Aujourd’hui, les travailleurs n’ont pas de fusils et de mitraillettes pour faire valoir leurs droits à une vie décente, mais ils ont entre leurs mains d’autres moyens pour y arriver. C’est leur capacité de se mettre en grève et de bloquer l’économie capitaliste, c’est-à-dire de toucher gravement aux profits des capitalistes, à leurs portefeuilles ! Cela nécessite une lutte d’envergure touchant un large secteur de l’économie, depuis les banques jusqu’aux zones industrielles, en passant par le transport et le port. À ce moment-là, la « négociation » peut être favorable aux travailleurs, car ce sera sur un rapport de forces différent.
Tous les travailleurs peuvent constater dans leur chair à quel point leur situation s’est dégradée depuis ces trente dernières années. Tout le monde peut aussi constater que la situation des capitalistes n’a cessé de s’améliorer, et cela malgré toutes ces années de crise qui leur a servi de prétexte pour aggraver toujours un peu plus la vie des travailleurs ainsi que leurs conditions de travail.
Alors, oui, les fonctionnaires peuvent faire cracher les 249 milliards que l’Etat leur doit, à condition de peser encore un peu plus sur le rapport de forces. Ils pourraient le faire en cherchant le contact avec les travailleurs de la zone industrielle et ceux du port, par exemple, pour que ces derniers formulent leurs revendications et s’organisent pour se mettre en grève. Ainsi, tout le monde du travail y gagnerait par la même occasion.

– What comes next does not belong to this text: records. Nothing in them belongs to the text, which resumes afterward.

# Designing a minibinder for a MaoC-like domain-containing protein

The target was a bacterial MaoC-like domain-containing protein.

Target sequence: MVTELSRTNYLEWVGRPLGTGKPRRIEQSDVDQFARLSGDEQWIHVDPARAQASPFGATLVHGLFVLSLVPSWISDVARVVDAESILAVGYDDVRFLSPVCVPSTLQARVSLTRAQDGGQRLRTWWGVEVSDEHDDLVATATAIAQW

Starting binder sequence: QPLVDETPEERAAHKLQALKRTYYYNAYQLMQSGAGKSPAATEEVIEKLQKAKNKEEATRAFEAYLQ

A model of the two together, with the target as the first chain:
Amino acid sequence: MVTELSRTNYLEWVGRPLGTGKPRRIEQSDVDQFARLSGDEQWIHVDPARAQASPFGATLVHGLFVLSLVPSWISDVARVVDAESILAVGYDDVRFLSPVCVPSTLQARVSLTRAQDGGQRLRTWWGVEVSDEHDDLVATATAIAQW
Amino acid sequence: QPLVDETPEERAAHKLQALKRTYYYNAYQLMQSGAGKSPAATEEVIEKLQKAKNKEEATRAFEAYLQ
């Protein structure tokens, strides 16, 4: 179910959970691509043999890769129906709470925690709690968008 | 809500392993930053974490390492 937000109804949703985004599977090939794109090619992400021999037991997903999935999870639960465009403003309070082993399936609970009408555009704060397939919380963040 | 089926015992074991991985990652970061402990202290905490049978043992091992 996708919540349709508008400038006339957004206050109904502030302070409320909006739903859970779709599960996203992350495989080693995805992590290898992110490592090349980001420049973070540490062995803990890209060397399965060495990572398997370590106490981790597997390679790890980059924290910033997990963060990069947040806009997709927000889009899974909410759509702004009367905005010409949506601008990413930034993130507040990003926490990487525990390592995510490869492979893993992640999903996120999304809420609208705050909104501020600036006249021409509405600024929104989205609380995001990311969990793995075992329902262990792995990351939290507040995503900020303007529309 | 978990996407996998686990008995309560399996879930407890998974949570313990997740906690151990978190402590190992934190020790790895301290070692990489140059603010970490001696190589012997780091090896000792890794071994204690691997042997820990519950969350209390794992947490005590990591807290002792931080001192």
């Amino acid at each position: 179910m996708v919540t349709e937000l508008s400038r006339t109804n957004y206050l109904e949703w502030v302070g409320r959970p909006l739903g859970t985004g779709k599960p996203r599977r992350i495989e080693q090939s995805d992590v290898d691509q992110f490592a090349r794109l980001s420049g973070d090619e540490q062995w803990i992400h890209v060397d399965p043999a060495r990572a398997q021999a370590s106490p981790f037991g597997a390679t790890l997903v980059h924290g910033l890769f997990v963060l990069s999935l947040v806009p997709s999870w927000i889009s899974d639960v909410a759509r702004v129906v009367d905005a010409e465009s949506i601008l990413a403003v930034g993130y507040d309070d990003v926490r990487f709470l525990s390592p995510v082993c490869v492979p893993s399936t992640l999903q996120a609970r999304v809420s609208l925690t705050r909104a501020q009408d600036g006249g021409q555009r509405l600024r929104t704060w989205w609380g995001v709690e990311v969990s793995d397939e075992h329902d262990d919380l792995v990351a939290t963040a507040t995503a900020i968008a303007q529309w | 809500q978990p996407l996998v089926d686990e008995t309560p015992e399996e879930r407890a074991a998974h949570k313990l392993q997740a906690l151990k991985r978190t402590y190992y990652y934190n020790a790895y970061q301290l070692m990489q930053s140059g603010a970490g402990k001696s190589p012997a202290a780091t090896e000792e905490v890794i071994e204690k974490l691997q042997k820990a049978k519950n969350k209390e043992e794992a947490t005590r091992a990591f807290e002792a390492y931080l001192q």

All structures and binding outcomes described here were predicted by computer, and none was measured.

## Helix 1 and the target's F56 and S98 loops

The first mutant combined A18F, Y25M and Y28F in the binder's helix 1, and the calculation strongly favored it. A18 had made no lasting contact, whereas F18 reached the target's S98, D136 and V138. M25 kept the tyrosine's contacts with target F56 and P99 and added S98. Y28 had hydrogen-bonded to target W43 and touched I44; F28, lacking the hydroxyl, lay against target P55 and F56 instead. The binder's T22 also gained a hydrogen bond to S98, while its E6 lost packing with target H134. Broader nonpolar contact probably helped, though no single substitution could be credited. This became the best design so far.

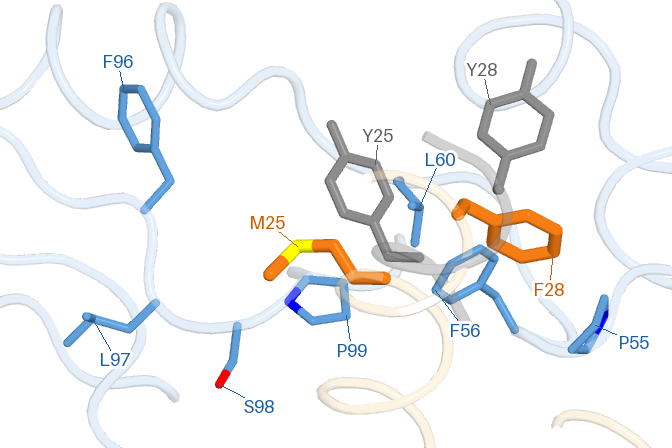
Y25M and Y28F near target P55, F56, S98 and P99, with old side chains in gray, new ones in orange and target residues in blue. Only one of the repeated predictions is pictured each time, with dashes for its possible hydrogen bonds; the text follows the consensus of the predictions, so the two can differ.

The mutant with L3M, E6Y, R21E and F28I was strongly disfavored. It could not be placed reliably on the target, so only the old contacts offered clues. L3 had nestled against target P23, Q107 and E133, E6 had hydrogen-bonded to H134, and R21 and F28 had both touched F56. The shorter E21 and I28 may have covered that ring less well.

Il faut rappeler que la force des fonctionnaires à cette dernière grève, c’est d’abord leur union. Ils ne se sont pas laissé diviser par le corporatisme, l’appartenance syndicale, ou politique, ou d’autres divisions de quelque ordre que ce soit. Malgré cela, on a vu que le gouvernement n’était pas prêt à céder. Il a fallu que les employés des impôts et ceux de la douane s’y mettent à leur tour, aux tout derniers jours, pour que le gouvernement, et derrière eux les capitalistes, sentent la grève peser un peu plus sur leurs activités. Tant que c’étaient les hôpitaux et les écoles publiques qui étaient en grève, où ce sont uniquement les pauvres qui y vont, cela ne gênait pas outre mesure les riches et le gouvernement. Mais quand le blocage administratif aidant, l’économie a commencé à être perturbée, et les affaires des capitalistes avec, alors là, le langage du gouvernement a du coup changé. Ainsi, on peut imaginer le résultat d’une grève des fonctionnaires faisant tâche sur tout un pan de l’économie.
Ce qui manque aujourd’hui aux travailleurs, c’est justement la conscience qu’ensemble, ils constituent une force colossale capable de faire plier les capitalistes et le gouvernement qui sert leurs intérêts. Ce qui manque aussi, c’est un parti regroupant les éléments les plus conscients des travailleurs, incarnant à la fois leurs intérêts immédiats et les objectifs à plus long terme visant à mettre fin à l’exploitation de l’homme par l’homme. Un tel parti reste à construire.